Talking of photographs on display, Anita offers two sets of ten photographs of her Delhi home at Tara Society which has shaped her persona as well as evolution as an artist for twenty-five years. The two sets shot on a Minolta in 2000 and 2016 and created as silver gelatin and digital prints also feature Anita as a subject a la the inbuilt portraits. This ‘inclusion’ of her individuality represents generally the intangible emotional and psychological connect anyone will develop with one’s home for a long time as 25 years.

Sharmila takes us on a trip of Mumbai’s famous or infamous Dharavi through her series of photographs titled Hanging Gardens of Dharavi. Reflective of her distinctive eye for not only good visual compositions but also some real beauty sifted from the midst of the chaotic disorder and clutter of this ‘biggest slum’, the photos create a positive image of the place which also now has the reputation of an economic hub also.

Sharmila captures the greenery, the shrubs, the floral growth, the creepers, the climbers and the Bougainville, the money plants some of which hang from ‘pots’ of all makes – the plastic paint containers to make-shift pots to earthen flower pots. There also are interesting shots of forced eruptions that peepal trees can make from the middle of anywhere!

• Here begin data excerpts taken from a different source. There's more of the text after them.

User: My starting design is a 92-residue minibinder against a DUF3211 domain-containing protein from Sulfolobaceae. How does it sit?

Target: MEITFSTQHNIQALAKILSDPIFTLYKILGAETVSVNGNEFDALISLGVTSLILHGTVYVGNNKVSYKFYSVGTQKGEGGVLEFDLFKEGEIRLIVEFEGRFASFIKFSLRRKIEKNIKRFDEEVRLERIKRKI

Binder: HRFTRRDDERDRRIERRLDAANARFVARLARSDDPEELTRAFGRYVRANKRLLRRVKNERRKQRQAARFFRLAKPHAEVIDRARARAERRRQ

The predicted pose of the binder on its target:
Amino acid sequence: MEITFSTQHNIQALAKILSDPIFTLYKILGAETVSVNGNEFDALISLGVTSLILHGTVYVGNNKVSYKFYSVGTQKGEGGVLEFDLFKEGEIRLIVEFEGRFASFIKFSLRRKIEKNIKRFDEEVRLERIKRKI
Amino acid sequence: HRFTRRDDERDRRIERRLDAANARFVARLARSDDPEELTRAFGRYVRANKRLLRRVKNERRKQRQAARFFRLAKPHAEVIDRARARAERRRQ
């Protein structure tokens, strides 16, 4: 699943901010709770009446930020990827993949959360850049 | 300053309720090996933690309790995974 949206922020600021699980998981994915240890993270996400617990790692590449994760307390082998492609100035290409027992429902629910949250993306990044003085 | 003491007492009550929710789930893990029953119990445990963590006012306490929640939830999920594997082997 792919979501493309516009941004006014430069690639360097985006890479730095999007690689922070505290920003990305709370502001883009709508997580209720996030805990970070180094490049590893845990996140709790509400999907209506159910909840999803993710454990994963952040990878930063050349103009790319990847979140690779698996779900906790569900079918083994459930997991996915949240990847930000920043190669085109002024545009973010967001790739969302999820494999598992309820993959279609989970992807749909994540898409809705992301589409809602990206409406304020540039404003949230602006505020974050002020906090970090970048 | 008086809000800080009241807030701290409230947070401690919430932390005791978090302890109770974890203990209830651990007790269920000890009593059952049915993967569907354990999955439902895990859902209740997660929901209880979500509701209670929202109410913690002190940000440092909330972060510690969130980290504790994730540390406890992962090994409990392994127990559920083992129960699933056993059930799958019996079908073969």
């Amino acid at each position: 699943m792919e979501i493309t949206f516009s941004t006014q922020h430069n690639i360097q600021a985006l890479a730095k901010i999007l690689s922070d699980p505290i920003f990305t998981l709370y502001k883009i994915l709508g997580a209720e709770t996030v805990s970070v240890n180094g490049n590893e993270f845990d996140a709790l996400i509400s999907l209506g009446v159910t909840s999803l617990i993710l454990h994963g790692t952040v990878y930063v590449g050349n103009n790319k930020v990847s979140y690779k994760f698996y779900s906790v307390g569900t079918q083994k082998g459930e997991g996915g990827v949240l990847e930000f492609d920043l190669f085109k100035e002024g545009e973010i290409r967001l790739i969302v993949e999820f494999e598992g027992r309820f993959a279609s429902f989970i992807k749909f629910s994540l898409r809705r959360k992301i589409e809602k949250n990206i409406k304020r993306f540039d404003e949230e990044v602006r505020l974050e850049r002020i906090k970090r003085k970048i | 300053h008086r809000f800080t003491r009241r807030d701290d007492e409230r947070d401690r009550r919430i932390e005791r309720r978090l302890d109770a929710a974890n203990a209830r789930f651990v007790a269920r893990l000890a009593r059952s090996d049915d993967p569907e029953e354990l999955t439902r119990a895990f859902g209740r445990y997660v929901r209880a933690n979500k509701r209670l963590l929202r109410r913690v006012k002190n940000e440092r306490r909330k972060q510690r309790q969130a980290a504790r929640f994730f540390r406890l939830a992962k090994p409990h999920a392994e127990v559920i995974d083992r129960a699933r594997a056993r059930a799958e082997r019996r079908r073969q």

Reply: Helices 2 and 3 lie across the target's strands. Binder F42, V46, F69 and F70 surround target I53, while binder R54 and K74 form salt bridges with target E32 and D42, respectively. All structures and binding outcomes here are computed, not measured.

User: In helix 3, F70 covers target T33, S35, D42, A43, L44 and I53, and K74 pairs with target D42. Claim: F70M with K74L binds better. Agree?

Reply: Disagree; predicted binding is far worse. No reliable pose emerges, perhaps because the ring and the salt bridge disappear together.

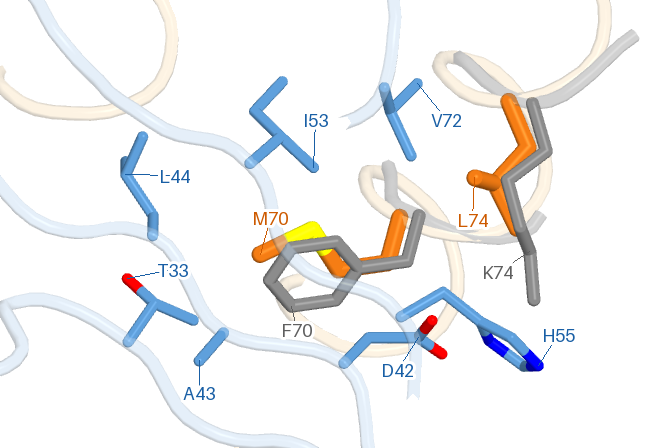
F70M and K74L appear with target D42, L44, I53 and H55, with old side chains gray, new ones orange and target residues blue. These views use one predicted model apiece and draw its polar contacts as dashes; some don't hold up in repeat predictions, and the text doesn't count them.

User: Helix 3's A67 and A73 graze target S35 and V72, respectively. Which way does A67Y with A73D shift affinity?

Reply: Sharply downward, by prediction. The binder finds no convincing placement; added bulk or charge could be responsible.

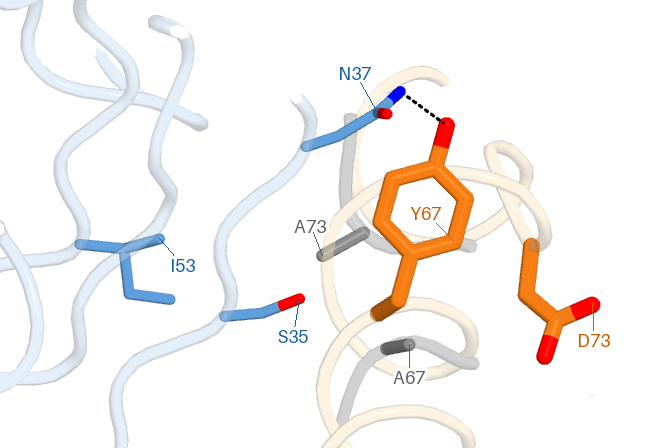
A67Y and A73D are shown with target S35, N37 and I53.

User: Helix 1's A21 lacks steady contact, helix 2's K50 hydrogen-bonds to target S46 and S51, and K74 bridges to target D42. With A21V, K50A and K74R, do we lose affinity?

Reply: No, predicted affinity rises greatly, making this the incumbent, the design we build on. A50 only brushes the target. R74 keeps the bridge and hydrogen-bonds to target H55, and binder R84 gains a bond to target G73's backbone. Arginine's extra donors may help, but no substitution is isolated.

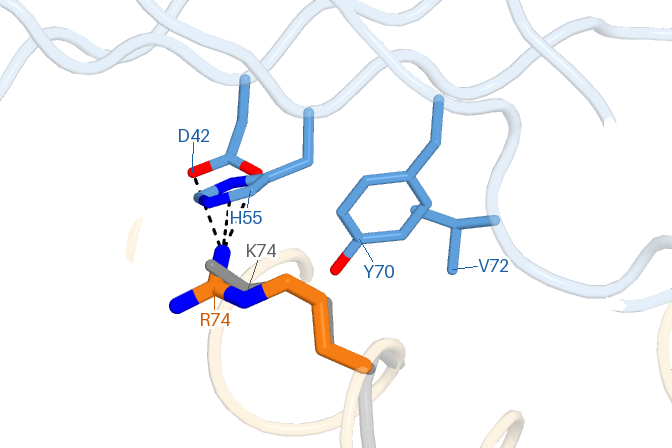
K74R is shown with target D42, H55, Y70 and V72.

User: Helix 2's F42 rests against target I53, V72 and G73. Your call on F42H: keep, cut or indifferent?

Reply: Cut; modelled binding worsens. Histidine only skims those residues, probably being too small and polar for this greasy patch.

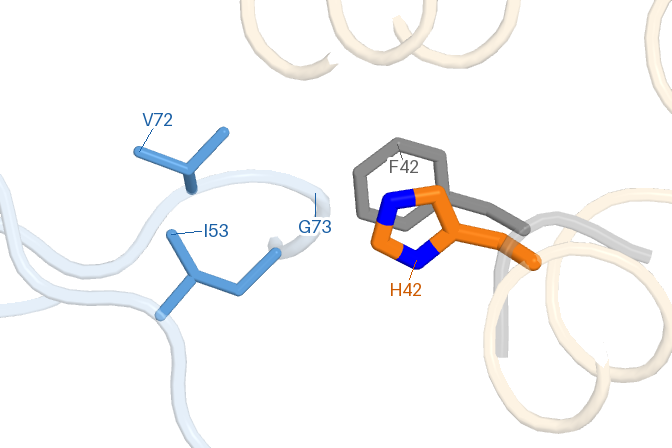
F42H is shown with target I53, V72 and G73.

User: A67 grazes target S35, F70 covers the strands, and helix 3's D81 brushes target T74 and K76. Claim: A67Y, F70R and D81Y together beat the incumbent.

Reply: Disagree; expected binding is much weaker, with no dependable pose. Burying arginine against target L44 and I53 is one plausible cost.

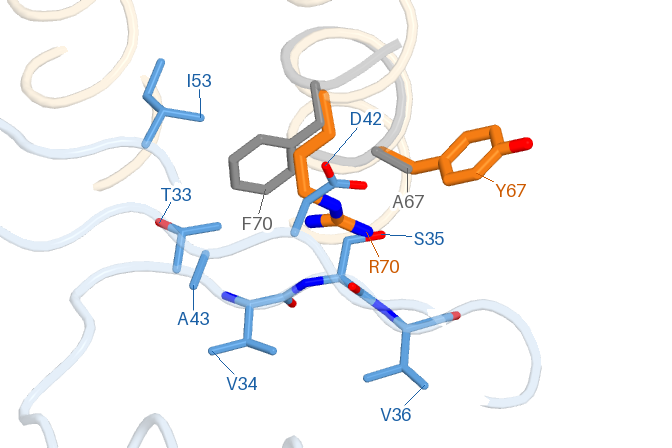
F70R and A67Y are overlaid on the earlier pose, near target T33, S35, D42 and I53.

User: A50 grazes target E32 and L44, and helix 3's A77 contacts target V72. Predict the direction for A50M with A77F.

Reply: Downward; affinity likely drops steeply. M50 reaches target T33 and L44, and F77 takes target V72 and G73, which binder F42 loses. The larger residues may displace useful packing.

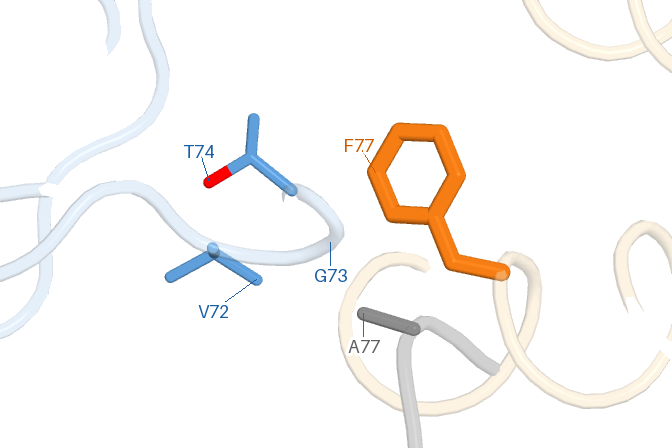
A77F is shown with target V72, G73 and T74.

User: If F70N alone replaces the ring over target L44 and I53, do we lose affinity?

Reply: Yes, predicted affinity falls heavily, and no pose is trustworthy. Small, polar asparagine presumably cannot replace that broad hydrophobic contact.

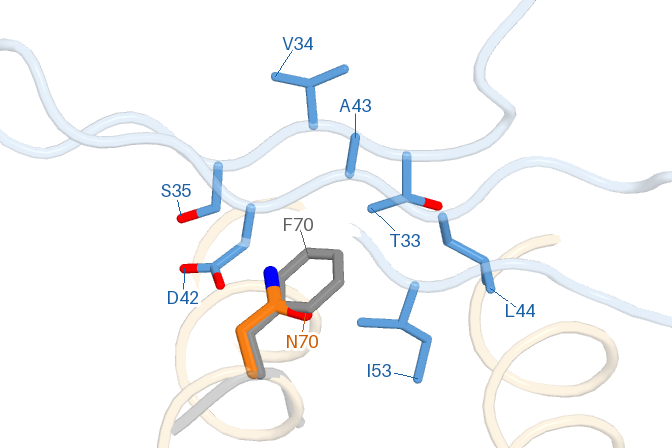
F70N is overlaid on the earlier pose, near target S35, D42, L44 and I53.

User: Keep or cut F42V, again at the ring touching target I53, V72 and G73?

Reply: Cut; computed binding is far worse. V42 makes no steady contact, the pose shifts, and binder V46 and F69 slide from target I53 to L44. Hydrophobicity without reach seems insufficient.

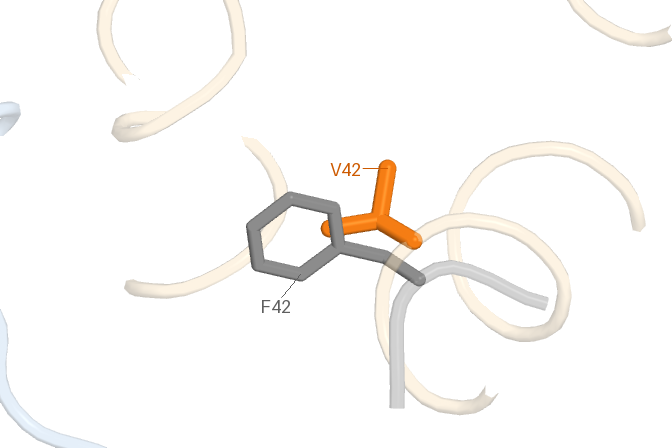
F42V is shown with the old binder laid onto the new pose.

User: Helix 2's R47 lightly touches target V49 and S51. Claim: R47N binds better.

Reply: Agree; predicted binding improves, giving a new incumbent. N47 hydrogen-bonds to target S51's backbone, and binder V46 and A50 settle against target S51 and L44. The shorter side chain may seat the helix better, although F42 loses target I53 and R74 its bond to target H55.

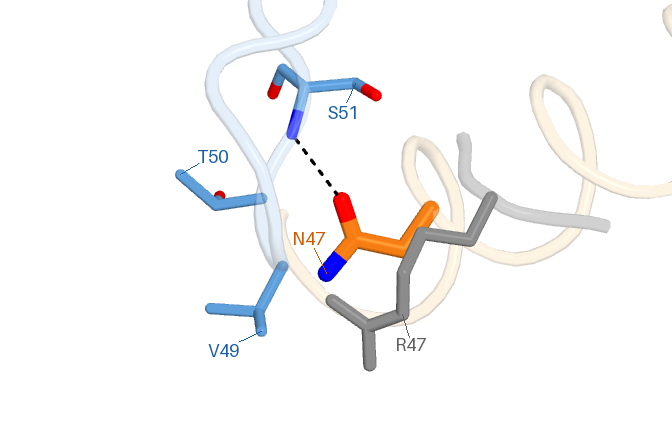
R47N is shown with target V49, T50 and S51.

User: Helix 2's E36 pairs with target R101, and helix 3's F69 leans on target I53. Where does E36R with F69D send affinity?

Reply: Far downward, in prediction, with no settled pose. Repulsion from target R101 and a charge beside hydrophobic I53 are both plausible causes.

This redeeming exercise in looking at a small effort at beautifying and providing some Oxygen to inmates of the area, looks quite appealing.

Shweta’s Gram Project is not just about creating artefacts or artworks aimed at changing the pitch of festival celebration whereby she and a number of her compatriots from Paradsinga in Chhindwara district also aim at leading a holistic life without migrating to cities and even more, that deserves society’s attention. These articles have seeds embedded within, with the objective of sowing the same when the product is used up for its purpose.

Grover’s image less photographs are about extending the impact of photography beyond ‘its visible level and also how language is intimately connected with cultural codes’.

All in all a unique and a good show presented jointly by KCA and Neekoee Foundation, this one will be a joy to watch. The show is available till March 16.